By means of the behavior-type method, the polarized resonant Raman intensities of the three $F_A$(${\mathrm{Li}}^{+}$) modes in KCl are analyzed, taking into account the optically induced reorientation of the defect. The $F_A$ ${(\mathrm{}}^7$ ${\mathrm{Li}}^{+}$) center is known to possess two high-frequency Raman-active vibrations, at 216 and at 266 ${\mathrm{cm}}^{\mathrm{-}1}$, which exhibit a regular ${\mathrm{Li}}^{+}$ isotope shift and a low-frequency resonance at 47 ${\mathrm{cm}}^{\mathrm{-}1}$, which shows a small and anomalous isotope effect. The investigation of their polarized Raman data necessitated an extension of the behavior-type method to the case of resonant scattering. In spite of reorientation effects the Raman scattering excited at the wavelengths of the $F_{A1}$ or $F_{A2}$ band is found to be dominated by the resonant contribution of the defects which can still absorb the incident light.
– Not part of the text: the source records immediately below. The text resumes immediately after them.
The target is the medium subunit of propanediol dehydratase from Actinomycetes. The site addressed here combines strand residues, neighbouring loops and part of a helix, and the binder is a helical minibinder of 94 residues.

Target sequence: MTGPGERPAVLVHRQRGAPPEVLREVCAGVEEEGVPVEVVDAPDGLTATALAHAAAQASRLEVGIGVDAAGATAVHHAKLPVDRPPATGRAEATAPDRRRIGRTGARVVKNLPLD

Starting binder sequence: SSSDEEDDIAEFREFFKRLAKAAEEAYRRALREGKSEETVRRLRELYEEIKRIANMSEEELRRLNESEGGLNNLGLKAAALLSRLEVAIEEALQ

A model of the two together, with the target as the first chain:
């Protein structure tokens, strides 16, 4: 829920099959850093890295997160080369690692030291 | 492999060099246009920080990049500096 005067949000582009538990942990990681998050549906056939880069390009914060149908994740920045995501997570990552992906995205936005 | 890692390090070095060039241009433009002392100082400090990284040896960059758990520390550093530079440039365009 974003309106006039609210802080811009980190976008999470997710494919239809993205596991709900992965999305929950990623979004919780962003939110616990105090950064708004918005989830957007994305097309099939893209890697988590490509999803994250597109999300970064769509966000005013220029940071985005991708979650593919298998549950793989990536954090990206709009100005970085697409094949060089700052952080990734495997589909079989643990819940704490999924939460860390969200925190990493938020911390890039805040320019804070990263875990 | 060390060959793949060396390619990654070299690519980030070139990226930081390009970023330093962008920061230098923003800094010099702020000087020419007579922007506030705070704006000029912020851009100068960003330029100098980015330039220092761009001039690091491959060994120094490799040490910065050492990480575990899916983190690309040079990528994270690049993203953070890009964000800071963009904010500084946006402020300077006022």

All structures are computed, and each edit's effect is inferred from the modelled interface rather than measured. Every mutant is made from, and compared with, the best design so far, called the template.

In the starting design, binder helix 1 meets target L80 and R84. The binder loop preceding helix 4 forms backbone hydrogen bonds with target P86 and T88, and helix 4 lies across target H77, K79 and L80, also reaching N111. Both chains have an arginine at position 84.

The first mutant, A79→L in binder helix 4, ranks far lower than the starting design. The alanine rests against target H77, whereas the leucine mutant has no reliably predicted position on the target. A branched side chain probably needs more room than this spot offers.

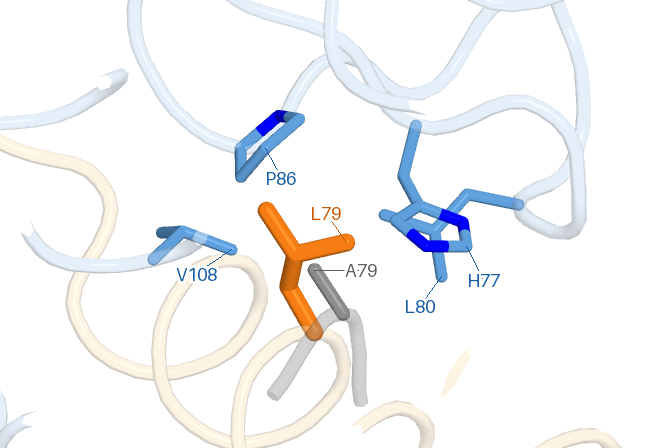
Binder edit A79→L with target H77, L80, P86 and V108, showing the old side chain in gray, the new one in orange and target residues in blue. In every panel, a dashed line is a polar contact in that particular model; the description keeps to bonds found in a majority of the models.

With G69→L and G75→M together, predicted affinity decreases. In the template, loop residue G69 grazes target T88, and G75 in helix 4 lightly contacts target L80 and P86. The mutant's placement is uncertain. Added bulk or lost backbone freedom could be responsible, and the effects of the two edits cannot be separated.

From the analysis of the polarized Raman intensities of the 216-${\mathrm{cm}}^{\mathrm{-}1}$ mode the defect is shown to have only a mirror-plane symmetry, which independently demonstrates the off-axis position of the ${\mathrm{Li}}^{+}$ ion in $F_A$(${\mathrm{Li}}^{+}$). This deviation from $C_{4v}$[001] symmetry is not observed in the data for the 47- and the 266-${\mathrm{cm}}^{\mathrm{-}1}$ modes, but within the $C_{1h}$ symmetry group all the modes belong to the representation A’, i.e., they are even under reflection. The polarized Raman study, together with the isotope shifts of the Raman modes and considerations of the normal modes of the defect, permits a more detailed description of the dynamics of the $F_A$(${\mathrm{Li}}^{+}$) center: The 266- and the 216-${\mathrm{cm}}^{\mathrm{-}1}$ vibrations strongly involve the ${\mathrm{Li}}^{+}$-ion motion within the mirror plane, essentially parallel and perpendicular to the defect axis, respectively. The low-frequency mode at 47 ${\mathrm{cm}}^{\mathrm{-}1}$ is an activated band mode in which the ${\mathrm{Li}}^{+}$ ion hardly participates, similar to the 43-${\mathrm{cm}}^{\mathrm{-}1}$ mode of the naked ${\mathrm{Li}}^{+}$ impurity.